• [What you will do]:
Take the data from its first line. Print each line exactly until the line containing "Here is the" has been printed too.

[Stored entries]

------

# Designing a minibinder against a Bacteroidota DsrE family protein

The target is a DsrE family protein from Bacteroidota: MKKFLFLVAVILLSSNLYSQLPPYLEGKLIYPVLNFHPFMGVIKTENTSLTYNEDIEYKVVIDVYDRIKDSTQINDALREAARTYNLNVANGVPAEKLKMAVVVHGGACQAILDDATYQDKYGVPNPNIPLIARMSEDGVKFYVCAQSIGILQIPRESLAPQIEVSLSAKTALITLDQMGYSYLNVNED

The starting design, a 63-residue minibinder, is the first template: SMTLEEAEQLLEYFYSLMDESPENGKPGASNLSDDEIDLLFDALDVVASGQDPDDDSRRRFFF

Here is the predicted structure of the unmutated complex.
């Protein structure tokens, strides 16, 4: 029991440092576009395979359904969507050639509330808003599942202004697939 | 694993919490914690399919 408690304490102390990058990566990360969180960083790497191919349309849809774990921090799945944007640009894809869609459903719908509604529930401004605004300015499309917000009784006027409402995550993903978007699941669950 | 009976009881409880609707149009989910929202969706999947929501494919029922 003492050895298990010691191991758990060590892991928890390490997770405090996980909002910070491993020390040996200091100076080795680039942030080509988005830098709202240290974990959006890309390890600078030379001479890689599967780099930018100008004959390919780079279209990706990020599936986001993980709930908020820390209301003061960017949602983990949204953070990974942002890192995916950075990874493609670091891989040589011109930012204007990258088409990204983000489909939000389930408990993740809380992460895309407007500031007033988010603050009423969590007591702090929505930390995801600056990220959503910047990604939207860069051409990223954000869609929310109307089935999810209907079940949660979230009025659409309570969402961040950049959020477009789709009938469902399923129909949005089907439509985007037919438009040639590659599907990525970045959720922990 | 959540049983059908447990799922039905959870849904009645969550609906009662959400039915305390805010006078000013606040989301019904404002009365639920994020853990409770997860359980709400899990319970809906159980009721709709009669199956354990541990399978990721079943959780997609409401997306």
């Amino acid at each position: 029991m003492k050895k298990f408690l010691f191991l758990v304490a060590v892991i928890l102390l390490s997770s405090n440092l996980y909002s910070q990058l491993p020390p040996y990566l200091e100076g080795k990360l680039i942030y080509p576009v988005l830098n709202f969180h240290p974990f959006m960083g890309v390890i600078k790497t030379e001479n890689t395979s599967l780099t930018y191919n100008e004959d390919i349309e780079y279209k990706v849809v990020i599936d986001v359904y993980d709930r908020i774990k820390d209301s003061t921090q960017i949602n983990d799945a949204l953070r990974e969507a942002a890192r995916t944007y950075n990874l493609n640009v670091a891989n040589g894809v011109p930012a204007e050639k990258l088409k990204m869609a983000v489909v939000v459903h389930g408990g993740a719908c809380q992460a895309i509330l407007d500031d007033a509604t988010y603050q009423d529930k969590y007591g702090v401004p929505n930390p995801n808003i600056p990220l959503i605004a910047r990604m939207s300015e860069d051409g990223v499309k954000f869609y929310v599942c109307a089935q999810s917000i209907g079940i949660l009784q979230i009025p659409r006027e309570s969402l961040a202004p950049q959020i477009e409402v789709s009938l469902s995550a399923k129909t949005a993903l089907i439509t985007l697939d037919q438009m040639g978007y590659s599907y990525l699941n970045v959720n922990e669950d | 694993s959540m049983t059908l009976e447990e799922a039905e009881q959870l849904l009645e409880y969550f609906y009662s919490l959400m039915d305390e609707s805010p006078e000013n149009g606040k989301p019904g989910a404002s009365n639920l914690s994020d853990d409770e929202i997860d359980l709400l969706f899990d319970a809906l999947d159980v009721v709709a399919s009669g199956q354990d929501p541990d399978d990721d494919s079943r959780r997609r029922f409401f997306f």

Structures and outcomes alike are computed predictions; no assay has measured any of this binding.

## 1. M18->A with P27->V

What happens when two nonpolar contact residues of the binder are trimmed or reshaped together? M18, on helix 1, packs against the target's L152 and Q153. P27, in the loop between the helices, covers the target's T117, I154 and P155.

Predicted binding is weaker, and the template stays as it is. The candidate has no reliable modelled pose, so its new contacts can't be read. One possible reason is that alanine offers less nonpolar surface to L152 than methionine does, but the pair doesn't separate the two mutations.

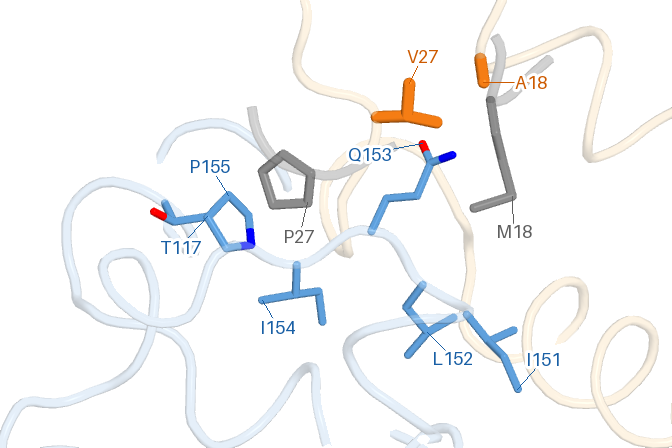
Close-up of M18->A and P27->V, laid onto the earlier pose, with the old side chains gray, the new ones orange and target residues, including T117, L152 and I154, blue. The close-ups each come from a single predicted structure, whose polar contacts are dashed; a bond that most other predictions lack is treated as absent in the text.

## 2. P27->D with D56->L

------

• [Answer for this exercise]:
# Designing a minibinder against a Bacteroidota DsrE family protein

The target is a DsrE family protein from Bacteroidota: MKKFLFLVAVILLSSNLYSQLPPYLEGKLIYPVLNFHPFMGVIKTENTSLTYNEDIEYKVVIDVYDRIKDSTQINDALREAARTYNLNVANGVPAEKLKMAVVVHGGACQAILDDATYQDKYGVPNPNIPLIARMSEDGVKFYVCAQSIGILQIPRESLAPQIEVSLSAKTALITLDQMGYSYLNVNED

The starting design, a 63-residue minibinder, is the first template: SMTLEEAEQLLEYFYSLMDESPENGKPGASNLSDDEIDLLFDALDVVASGQDPDDDSRRRFFF

Here is the predicted structure of the unmutated complex.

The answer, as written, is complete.